また、刃部2に、0.5~2mm幅の3つのラインマーキングA~Cが所定間隔で設けられるので、各ラインマーキングA~Cにより、手術用ドリルビット1による歯槽骨18に対する穿孔深さを術者が良好に認識することができる。
1…手術用ドリルビット、2…刃部、3…シャンク部、4…切れ刃、5…先端部、6…溝、7…逃げ面、8…シンニング切れ刃、9…すくい面、A~C…ラインマーキング、10…前歯、11…歯冠部、12…歯根、13…唇、14…歯根の一部、15…面、16…抜歯窩、17…歯顎線、18…歯槽骨。

Claims (4)

  1. 切れ刃が設けられた先端部を有する刃部を備え、
    先端角が16~20°の範囲内に設定され、前記刃部の直径が1.8~5.0mmの範囲内に設定されており、かつシンニングが施されていることを特徴とする手術用ドリルビット。
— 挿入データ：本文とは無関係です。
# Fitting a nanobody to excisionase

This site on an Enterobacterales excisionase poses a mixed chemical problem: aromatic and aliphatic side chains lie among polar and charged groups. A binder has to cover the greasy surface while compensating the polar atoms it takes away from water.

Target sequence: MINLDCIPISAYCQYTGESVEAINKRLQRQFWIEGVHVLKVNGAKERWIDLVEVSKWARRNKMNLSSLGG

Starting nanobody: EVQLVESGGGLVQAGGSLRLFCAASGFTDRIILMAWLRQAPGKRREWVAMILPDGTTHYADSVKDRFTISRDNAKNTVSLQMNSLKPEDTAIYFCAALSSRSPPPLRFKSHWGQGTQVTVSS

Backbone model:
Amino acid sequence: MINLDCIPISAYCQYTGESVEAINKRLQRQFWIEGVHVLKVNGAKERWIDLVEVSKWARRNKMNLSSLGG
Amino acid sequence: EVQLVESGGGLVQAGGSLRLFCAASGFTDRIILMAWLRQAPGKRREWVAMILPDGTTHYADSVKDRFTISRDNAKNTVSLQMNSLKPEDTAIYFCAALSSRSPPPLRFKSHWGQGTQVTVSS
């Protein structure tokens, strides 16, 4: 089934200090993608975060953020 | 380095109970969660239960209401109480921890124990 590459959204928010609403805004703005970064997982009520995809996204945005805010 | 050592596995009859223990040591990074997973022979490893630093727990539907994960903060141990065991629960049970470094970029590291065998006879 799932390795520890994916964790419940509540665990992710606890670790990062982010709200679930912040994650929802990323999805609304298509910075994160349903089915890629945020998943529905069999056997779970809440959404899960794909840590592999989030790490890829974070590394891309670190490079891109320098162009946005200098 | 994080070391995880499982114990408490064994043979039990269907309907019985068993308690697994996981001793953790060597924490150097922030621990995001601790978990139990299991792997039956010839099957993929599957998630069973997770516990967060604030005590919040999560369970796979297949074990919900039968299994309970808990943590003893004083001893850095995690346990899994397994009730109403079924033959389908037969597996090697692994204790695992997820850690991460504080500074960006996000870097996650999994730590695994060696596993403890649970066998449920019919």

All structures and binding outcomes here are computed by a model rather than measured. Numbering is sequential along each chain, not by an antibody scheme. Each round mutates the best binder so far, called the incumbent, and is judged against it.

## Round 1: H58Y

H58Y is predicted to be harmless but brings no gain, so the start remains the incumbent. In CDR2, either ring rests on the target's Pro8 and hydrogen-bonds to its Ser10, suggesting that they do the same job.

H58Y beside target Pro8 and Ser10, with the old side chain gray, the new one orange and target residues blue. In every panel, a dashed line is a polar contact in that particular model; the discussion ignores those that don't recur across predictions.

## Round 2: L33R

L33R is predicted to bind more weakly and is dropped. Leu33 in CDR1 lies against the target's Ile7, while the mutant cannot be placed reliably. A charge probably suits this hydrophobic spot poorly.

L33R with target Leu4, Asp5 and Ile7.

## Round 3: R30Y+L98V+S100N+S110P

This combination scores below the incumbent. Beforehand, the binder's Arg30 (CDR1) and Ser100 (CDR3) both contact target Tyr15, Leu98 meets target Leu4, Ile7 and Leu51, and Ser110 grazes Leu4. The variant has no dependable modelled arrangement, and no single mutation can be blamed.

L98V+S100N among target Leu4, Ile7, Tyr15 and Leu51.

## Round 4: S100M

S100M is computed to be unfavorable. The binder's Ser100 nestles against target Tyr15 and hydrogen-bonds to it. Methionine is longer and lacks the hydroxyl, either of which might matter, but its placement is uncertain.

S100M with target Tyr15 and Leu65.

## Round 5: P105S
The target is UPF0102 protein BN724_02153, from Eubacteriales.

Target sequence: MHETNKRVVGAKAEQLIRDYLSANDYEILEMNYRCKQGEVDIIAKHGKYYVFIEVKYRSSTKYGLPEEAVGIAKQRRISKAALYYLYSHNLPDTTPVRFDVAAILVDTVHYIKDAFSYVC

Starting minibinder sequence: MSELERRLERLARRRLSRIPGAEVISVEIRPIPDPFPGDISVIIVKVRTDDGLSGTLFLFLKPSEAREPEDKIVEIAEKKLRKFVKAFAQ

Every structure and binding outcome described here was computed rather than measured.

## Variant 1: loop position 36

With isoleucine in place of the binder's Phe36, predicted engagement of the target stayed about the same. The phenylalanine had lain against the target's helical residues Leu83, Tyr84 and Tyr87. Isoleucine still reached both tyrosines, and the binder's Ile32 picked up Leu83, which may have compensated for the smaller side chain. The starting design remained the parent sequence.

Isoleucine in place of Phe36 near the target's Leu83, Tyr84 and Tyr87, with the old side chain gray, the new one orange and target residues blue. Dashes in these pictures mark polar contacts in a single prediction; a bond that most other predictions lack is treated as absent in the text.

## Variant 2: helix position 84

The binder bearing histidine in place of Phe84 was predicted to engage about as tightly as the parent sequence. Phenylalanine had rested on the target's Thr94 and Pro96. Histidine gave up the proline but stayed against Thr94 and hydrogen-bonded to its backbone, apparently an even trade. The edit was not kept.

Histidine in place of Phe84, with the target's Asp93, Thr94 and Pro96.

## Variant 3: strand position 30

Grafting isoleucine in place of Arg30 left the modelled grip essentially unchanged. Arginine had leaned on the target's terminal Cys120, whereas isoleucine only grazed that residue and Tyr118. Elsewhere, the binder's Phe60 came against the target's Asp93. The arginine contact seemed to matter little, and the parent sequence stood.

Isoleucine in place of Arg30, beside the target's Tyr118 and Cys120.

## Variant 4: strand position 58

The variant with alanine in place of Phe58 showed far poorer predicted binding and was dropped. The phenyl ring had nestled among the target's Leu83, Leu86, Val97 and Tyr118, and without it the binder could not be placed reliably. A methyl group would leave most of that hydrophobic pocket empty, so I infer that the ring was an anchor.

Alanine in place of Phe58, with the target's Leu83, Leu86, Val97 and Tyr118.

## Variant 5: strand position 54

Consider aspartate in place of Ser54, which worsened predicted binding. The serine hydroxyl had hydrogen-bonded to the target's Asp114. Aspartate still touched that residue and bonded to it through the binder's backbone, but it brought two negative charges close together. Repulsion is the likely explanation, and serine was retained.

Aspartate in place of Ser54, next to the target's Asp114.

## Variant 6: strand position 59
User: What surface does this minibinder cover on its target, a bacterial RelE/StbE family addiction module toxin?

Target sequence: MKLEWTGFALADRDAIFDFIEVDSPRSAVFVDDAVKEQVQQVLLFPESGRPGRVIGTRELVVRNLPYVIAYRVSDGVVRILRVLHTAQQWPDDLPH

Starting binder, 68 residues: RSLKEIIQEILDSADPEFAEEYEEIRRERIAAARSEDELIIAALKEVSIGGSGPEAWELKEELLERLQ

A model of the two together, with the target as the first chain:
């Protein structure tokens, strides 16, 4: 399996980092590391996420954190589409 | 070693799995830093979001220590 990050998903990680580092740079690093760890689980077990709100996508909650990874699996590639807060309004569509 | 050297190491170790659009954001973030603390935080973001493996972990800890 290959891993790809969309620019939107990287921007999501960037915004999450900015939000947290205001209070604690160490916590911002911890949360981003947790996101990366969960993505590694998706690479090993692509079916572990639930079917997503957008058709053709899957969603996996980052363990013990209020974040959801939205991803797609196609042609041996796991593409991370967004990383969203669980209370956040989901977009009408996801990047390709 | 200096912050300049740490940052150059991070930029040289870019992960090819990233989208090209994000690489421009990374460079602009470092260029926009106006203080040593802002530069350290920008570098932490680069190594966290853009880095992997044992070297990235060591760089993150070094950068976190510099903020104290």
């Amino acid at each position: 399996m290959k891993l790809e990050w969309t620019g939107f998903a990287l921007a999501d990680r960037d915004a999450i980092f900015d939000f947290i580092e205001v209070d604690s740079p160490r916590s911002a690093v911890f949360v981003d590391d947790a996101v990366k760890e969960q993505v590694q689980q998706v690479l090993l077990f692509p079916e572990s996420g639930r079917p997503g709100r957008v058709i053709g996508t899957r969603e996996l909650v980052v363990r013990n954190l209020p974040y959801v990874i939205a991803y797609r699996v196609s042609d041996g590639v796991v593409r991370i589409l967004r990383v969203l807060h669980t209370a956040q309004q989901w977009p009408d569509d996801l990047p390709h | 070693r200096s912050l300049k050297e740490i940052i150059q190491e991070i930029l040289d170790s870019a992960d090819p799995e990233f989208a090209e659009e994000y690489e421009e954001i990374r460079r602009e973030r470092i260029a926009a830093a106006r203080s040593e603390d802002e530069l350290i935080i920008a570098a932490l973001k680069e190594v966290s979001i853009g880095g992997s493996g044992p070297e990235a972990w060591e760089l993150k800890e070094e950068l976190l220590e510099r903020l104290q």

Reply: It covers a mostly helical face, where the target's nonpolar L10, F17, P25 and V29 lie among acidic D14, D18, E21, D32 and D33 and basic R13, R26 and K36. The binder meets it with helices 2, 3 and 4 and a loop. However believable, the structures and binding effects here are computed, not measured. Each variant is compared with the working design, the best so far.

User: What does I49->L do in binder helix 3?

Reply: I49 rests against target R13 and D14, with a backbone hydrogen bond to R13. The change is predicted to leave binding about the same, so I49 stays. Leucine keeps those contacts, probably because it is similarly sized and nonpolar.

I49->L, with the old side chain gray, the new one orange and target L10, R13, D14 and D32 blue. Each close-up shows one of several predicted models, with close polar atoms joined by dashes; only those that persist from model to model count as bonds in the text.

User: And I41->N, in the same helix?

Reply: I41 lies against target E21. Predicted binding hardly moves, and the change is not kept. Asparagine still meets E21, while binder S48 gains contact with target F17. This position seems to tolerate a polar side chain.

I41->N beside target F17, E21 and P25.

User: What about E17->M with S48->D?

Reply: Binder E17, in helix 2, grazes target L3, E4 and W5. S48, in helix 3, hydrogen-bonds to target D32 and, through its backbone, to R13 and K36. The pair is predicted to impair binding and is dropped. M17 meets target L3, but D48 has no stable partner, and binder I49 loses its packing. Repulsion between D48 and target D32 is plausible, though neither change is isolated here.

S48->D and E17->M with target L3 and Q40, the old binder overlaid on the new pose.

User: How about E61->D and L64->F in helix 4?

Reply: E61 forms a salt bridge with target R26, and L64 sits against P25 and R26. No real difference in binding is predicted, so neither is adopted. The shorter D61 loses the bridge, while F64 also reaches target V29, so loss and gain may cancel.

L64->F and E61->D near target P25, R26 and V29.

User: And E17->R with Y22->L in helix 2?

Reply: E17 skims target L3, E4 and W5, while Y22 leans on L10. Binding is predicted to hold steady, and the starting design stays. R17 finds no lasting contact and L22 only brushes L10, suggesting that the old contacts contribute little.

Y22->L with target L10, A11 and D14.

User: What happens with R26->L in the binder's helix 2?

  2. 前記先端部の切れ刃は、該先端部の後端まで先端角が一定の又は該後端に近づくほど減少する形状を有することを特徴とする請求項1に記載の手術用ドリルビット。
  3. ウェブ厚が刃部の直径の15%~25%の範囲内に設定され、溝長が10~26mmの範囲内に設定され、溝の捩れ角が15~30°の範囲内に設定されることを特徴とする請求項1又は2に記載の手術用ドリルビット。
  4. 前記刃部に、0.5~2mmの範囲内に設定された幅を有する少なくとも3つのラインマーキングが所定間隔で設けられることを特徴とする請求項1~3のいずれか1項に記載の手術用ドリルビット。